The definition is highly fact sensitive. In this appeal, it was accepted that the events at the Sony warehouse were a “riot” within the meaning of the Public Order Act so attention shifted to analysis of “tumultuous” and the effect of threats of violence.

Again, the decision was fact based and turned heavily on the findings of the first instance judge, Mr Justice Flaux, that the rioters’ behaviour had not been furtive and it had been “agitated, excited and volatile”. The Court of Appeal refused to overturn these factual findings and upheld this part of the decision.

The law on compensation

The Court of Appeal’s decision on compensation is more significant. Flaux J had held that the affected property owners were entitled to compensation only for physical damage to their property and not for consequential loss.

As the Court of Appeal observed, that conclusion hung by a surprisingly narrow thread and had certainly not been the law before 1714. In particular:

• The 1886 Act and its preamble (subsequently repealed) make it clear that compensation extends to contents (see the quotation above) and says nothing to exclude recovery of consequential loss.
• Although regulations made under the 1886 Act between 1886 and 2011 (and now repealed) envisaged only the recovery of compensation for damage to property, that was not a sufficient pointer to the refusal of compensation for consequential loss.

There was a surprising dearth of authority on consequential loss. Only one Scottish case on different statutory language had found against its recovery but it was overturned or distinguished by the Court of Appeal.

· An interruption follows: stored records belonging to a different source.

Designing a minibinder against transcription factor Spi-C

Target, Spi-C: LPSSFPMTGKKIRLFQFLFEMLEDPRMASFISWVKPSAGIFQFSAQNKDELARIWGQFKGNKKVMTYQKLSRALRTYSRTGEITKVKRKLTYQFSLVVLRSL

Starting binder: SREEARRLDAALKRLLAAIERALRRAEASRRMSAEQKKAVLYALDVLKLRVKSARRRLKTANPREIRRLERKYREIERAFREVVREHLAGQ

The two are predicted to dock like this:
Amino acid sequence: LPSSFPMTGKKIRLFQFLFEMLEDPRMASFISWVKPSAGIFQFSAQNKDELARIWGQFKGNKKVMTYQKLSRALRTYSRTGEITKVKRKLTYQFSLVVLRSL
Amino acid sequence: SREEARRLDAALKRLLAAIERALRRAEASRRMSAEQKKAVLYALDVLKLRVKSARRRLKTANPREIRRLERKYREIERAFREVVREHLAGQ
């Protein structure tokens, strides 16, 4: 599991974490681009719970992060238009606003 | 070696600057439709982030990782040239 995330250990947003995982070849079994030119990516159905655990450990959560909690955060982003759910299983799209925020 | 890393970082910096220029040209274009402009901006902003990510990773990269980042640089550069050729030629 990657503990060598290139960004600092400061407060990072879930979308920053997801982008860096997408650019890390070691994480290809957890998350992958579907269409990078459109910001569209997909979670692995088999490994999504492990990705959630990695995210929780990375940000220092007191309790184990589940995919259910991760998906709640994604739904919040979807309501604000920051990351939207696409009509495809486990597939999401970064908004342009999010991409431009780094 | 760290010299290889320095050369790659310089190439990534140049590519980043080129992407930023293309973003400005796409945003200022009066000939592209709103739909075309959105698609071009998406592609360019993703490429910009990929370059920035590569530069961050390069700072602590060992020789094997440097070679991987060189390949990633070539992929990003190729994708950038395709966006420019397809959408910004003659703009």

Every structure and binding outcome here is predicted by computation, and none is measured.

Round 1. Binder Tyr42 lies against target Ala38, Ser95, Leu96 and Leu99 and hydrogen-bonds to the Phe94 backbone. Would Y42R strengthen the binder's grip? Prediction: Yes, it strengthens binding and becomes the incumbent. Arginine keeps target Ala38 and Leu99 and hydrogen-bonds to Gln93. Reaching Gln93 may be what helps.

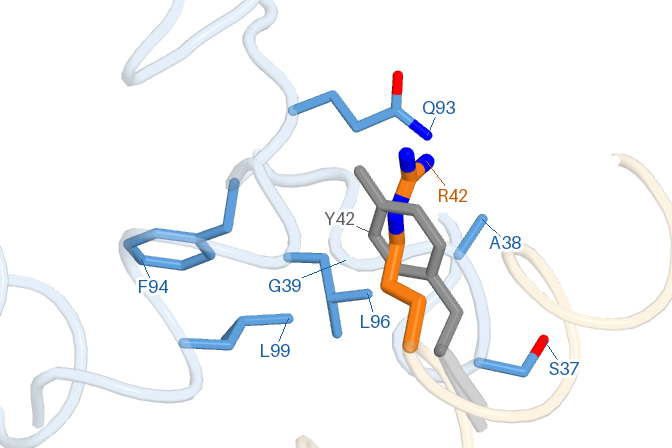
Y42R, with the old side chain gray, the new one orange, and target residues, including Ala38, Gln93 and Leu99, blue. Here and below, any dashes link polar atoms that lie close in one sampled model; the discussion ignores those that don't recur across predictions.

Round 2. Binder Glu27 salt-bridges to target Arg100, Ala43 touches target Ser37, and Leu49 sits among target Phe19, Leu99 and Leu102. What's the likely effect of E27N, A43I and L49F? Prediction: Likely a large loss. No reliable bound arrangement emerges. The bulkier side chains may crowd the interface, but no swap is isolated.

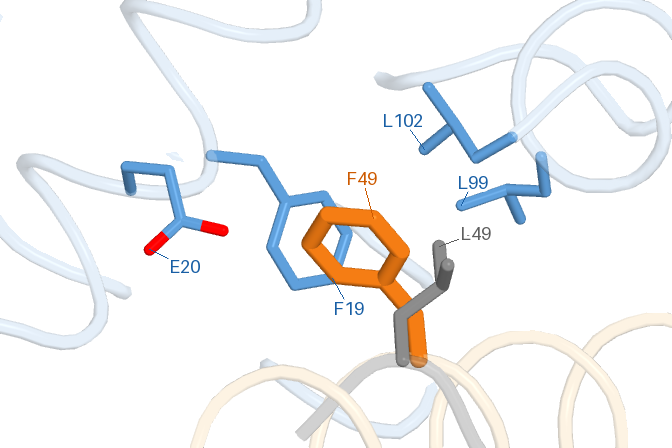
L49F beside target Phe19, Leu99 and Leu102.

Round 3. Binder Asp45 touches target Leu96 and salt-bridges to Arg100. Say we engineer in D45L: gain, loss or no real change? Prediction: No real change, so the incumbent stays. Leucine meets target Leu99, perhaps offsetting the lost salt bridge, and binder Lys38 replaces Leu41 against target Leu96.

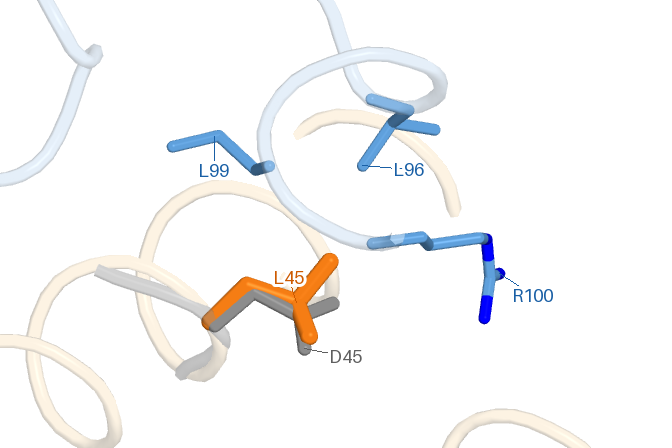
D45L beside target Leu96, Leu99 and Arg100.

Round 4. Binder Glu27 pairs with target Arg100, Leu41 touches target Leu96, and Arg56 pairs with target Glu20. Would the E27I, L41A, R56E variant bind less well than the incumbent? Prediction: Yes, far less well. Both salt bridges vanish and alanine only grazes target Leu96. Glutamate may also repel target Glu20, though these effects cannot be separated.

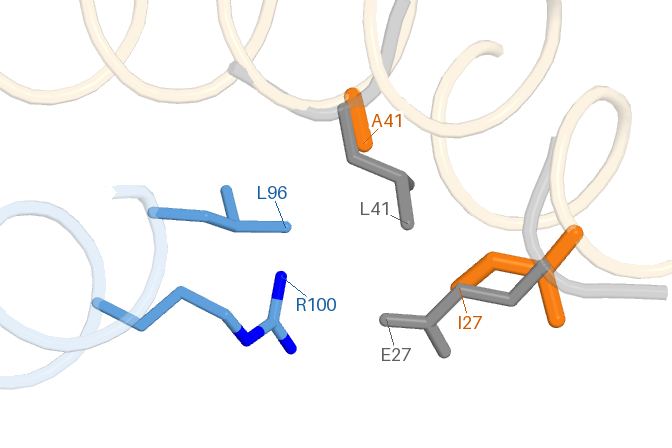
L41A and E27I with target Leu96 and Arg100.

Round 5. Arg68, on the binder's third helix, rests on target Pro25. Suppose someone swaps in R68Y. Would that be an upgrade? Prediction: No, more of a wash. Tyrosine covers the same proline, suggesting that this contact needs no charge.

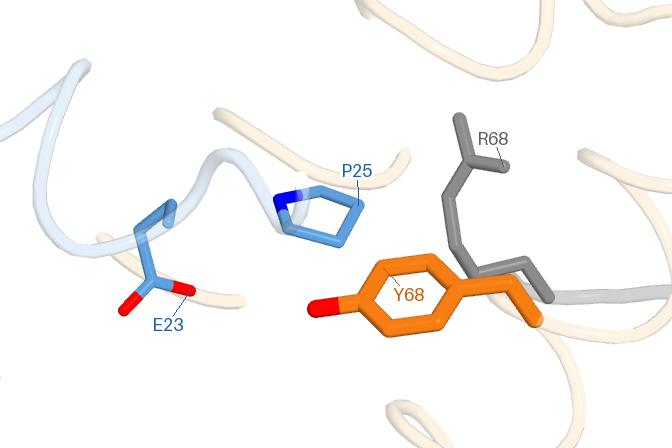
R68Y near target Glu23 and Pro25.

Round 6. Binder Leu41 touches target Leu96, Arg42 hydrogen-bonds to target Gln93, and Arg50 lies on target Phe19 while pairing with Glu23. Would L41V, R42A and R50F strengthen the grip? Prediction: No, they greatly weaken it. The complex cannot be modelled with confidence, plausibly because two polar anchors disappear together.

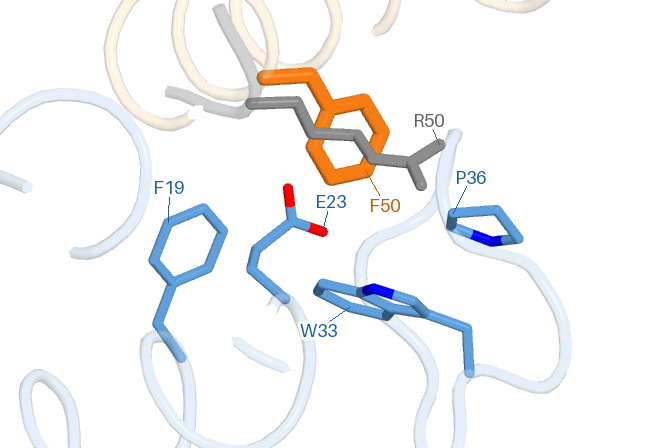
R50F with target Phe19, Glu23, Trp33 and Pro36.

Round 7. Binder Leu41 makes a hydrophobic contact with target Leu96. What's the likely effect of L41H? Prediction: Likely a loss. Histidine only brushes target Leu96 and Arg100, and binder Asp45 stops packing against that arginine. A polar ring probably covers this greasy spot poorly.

Against that background, it is not surprising that the Court of Appeal found that consequential losses are recoverable. The tribunal cautioned against an over-literal interpretation of the indemnity for damaged caused by the rioters’ trespass: the 1886 Act makes it clear that the compensation award may take account of the conduct of the applicant, the precautions taken, being an accessory to the riotous conduct and any provocation offered.


The decision is significant because of the scale and extent of the damage caused by the August 2011 riots and because it opens the way to the recovery of business interruption losses from the police. The 1886 Act provides for insurers who have paid out to be subrogated to their insureds’ claims against the police. However, given the amounts involved at the Sony warehouse, it seems likely there will be an application for permission to appeal to the Supreme Court.

In June the Home Office commenced a consultation on the 1886 Act recommending (apparently before this decision was handed down) that the Act should not extend compensation to consequential loss. That is of course exactly what the Court of Appeal has now done. It remains to be seen whether a government with parliamentary time to spare will amend the law before the next election in May 2015.